= Beginning of Section =

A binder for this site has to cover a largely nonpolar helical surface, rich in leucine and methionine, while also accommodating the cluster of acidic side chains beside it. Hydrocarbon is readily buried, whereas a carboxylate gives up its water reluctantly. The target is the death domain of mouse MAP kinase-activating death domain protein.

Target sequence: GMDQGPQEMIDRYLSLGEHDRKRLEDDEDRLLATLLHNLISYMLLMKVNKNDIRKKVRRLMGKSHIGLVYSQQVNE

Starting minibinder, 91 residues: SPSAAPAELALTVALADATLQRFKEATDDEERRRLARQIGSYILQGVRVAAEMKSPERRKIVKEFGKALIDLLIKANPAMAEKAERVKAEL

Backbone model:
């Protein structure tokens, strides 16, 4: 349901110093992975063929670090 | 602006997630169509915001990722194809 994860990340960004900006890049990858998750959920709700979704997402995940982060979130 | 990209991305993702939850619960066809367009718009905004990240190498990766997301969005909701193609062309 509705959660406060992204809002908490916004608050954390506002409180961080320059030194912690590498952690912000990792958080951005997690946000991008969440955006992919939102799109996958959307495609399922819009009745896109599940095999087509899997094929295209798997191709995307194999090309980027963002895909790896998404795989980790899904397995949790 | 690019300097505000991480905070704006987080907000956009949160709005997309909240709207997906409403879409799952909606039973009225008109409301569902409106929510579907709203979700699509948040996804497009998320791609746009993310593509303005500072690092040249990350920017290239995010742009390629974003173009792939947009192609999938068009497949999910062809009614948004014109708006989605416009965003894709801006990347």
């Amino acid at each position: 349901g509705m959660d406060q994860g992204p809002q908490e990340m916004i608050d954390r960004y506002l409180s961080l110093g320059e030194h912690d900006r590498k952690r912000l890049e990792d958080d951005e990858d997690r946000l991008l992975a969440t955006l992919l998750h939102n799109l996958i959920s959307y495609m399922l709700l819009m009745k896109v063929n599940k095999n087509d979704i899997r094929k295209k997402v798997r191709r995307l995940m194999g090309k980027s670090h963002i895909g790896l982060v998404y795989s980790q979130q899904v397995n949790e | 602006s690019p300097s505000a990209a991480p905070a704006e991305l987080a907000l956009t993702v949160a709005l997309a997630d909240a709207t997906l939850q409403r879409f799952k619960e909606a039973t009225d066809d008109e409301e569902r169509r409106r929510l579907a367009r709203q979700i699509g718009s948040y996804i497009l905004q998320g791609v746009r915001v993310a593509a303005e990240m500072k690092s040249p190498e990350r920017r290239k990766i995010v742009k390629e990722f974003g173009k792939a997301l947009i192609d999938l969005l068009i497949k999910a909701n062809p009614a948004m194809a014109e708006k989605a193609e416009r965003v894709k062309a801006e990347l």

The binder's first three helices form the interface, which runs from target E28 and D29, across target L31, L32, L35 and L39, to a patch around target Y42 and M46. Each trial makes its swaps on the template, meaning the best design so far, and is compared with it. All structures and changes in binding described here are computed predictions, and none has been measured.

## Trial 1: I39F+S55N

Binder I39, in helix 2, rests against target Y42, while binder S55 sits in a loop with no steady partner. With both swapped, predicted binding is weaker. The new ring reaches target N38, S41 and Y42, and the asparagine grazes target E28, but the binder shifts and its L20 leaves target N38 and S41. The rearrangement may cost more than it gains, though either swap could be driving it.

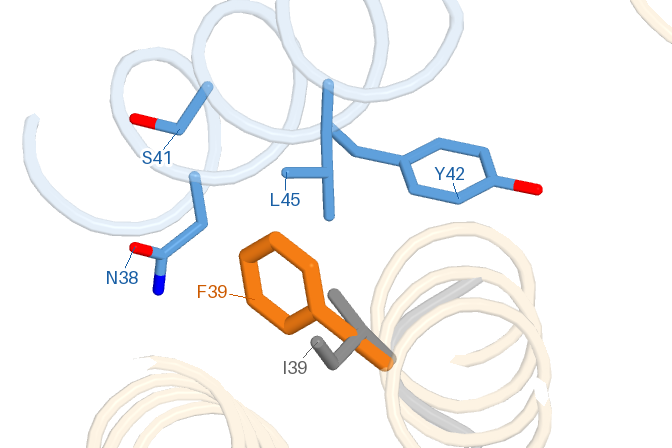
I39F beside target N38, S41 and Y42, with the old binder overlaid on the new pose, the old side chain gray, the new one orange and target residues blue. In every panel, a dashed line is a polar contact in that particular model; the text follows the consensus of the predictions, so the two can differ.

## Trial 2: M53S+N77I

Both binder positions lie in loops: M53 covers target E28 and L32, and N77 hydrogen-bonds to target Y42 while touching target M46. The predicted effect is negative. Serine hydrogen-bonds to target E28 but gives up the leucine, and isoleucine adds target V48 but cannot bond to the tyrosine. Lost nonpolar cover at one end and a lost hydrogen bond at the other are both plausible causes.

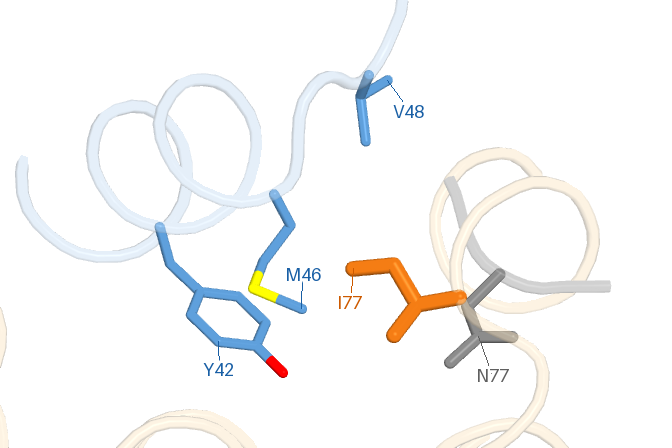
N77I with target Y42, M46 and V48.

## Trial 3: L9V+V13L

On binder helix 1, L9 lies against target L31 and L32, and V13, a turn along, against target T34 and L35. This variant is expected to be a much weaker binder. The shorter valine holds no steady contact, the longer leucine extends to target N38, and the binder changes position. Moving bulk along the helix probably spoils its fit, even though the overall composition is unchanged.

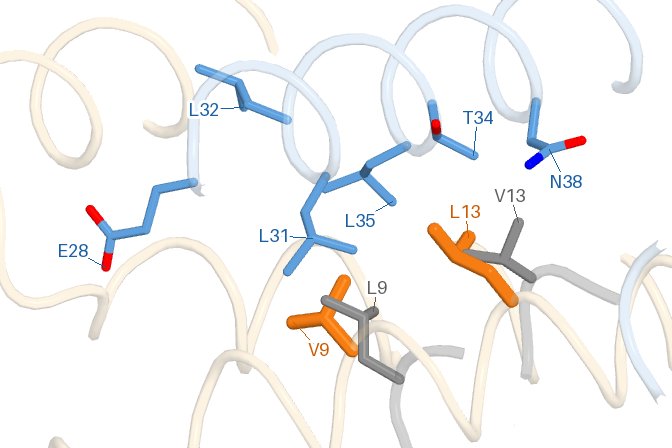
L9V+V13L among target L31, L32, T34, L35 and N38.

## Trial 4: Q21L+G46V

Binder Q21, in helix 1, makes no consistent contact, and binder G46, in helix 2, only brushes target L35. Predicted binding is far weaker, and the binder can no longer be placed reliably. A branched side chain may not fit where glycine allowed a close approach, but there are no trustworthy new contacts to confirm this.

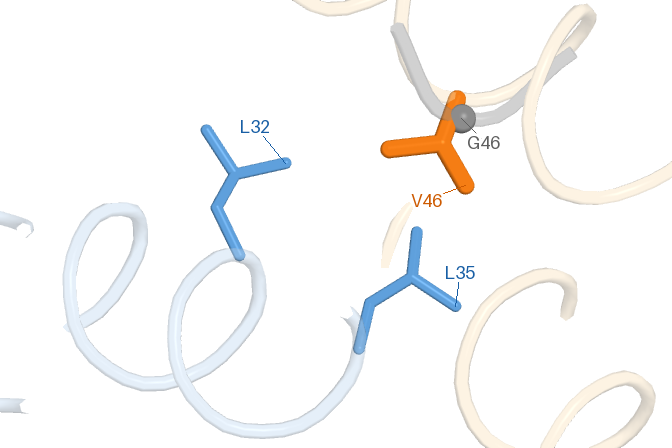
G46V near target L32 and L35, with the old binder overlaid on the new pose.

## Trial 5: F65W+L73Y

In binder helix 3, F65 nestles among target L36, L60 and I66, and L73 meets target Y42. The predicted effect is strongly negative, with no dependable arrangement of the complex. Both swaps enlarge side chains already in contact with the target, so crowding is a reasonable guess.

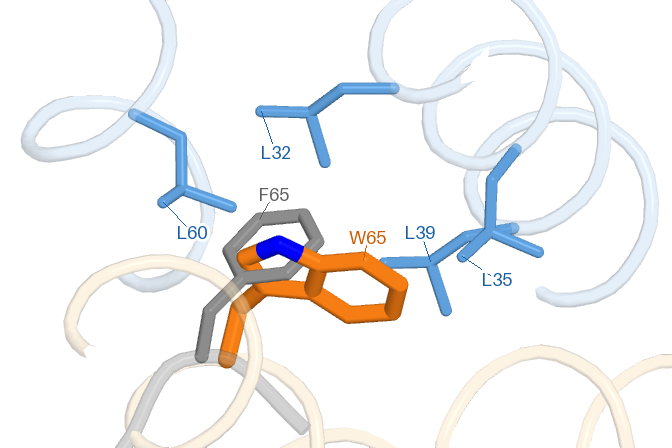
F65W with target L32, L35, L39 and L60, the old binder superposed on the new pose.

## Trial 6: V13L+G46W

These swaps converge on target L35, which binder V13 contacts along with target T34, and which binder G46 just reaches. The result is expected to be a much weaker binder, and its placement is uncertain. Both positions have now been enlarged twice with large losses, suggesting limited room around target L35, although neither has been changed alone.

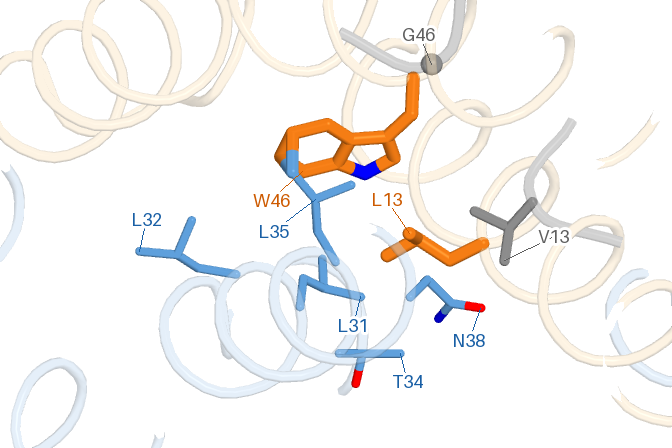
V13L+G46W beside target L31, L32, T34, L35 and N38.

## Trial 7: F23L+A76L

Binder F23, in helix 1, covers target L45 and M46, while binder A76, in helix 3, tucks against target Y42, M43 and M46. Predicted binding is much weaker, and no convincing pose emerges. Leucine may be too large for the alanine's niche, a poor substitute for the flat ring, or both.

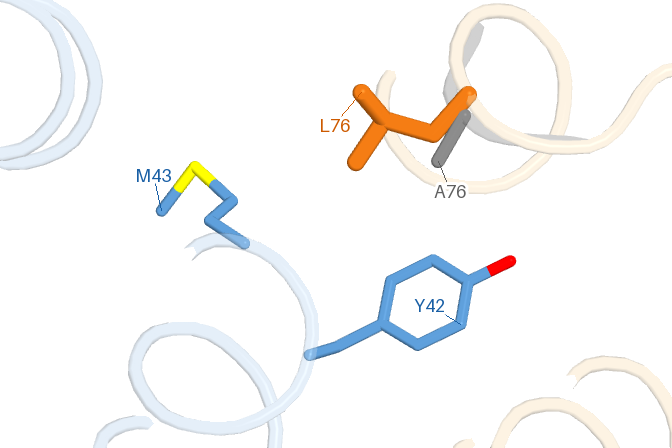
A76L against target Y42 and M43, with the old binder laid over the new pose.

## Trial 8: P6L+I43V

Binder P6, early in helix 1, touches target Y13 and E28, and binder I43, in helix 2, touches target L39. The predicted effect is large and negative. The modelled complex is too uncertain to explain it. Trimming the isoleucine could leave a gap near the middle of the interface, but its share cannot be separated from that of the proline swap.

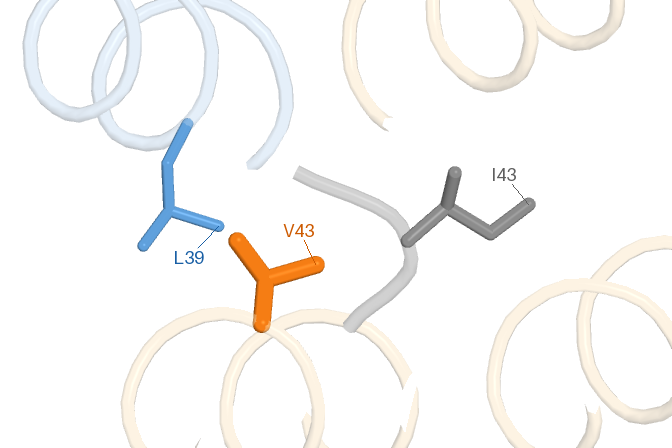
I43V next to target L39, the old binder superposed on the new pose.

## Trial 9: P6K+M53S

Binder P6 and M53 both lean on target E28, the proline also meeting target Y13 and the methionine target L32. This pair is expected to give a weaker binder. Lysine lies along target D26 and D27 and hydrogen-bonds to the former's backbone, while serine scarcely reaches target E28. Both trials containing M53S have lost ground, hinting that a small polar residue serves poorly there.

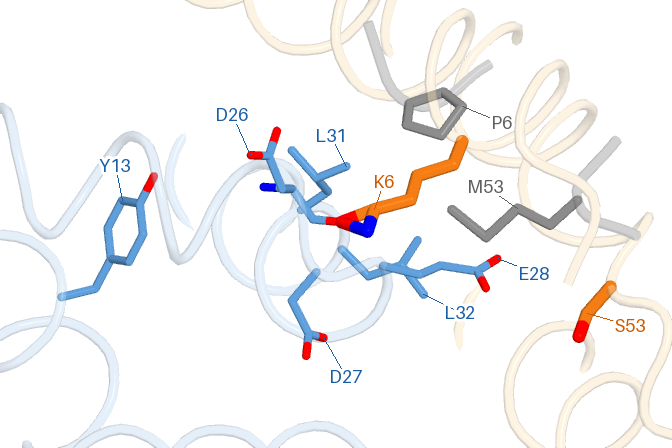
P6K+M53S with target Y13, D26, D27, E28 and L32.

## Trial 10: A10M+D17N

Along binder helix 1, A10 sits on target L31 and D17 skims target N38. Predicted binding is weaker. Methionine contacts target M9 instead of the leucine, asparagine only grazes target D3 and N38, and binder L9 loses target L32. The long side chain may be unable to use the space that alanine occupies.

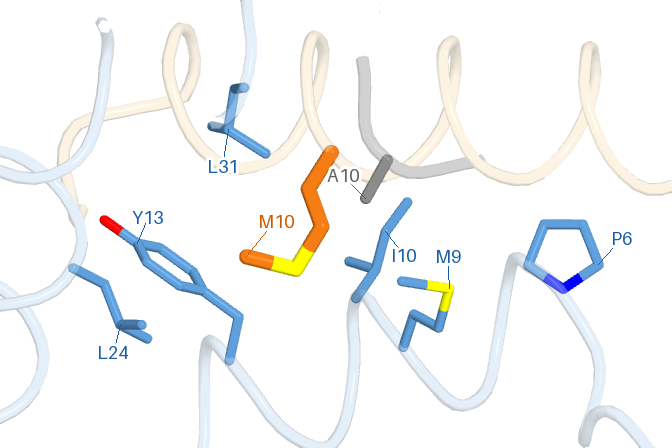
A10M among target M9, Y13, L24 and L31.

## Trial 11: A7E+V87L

= End of Section =

**WORK TO BE COMPLETED:** In the listing above, find the line containing "## Trial 9: P6K+M53S" and the line containing "Binder P6 and", then retype both and every line between them exactly, with nothing else.

**TASK RESPONSE:**
## Trial 9: P6K+M53S

Binder P6 and M53 both lean on target E28, the proline also meeting target Y13 and the methionine target L32. This pair is expected to give a weaker binder. Lysine lies along target D26 and D27 and hydrogen-bonds to the former's backbone, while serine scarcely reaches target E28. Both trials containing M53S have lost ground, hinting that a small polar residue serves poorly there.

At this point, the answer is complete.